:: Excerpted data ::
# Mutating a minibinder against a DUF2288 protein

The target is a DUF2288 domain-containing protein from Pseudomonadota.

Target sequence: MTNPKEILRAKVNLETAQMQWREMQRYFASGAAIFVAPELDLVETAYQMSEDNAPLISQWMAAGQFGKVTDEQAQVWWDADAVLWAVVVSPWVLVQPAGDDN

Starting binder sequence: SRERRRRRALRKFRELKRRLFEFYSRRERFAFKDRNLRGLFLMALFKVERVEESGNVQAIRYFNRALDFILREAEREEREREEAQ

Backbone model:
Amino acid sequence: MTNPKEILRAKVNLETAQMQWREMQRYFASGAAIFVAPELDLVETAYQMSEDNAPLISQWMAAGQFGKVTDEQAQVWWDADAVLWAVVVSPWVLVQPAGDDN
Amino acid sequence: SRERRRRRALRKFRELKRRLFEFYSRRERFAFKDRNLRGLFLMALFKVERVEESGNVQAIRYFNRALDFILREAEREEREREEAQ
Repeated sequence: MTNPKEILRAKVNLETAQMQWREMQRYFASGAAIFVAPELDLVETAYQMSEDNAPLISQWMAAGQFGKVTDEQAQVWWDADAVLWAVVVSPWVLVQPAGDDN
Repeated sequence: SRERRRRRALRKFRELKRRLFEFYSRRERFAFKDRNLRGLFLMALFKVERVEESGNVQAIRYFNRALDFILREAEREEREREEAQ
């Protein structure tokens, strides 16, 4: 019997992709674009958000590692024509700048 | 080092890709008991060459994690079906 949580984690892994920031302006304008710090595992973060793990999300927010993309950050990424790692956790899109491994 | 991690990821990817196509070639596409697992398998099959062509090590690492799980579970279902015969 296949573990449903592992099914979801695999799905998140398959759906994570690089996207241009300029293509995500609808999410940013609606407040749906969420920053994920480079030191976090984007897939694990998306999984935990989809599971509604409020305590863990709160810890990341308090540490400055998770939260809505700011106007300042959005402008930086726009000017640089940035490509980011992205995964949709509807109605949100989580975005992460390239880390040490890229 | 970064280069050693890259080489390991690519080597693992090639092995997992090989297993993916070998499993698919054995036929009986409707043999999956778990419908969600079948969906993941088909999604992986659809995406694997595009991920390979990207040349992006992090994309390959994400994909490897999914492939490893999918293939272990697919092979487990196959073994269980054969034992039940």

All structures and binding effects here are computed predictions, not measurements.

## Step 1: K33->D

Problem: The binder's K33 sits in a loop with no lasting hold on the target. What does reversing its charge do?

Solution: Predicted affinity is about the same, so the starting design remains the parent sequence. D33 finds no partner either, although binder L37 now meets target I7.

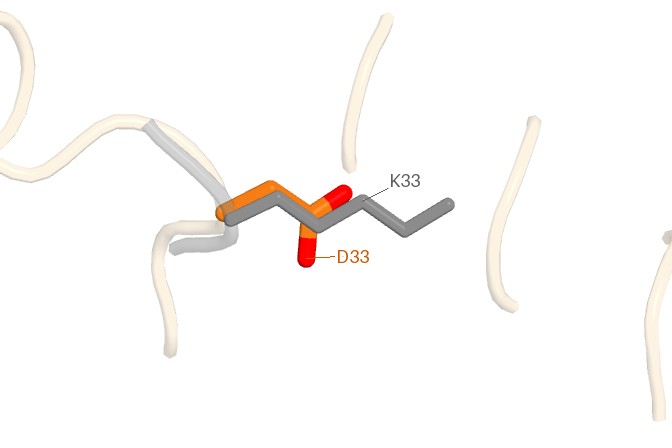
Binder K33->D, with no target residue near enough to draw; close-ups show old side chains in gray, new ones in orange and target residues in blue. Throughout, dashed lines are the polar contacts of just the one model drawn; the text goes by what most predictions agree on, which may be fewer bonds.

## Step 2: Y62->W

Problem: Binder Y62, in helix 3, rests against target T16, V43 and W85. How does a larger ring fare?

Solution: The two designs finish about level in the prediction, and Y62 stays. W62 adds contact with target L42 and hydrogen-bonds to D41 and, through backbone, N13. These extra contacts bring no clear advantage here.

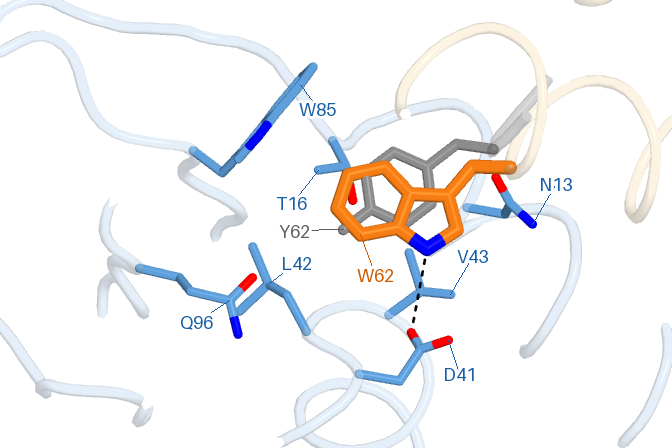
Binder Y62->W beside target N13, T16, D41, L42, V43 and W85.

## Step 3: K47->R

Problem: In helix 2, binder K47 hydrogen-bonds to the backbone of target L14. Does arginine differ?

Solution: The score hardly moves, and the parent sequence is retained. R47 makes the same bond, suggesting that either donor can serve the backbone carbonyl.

:: What is required ::
If a line of the records above holds the word "against", show it.

:: Response to the task ::
# Mutating a minibinder against a DUF2288 protein
Problem: Binder Y62, in helix 3, rests against target T16, V43 and W85. How does a larger ring fare?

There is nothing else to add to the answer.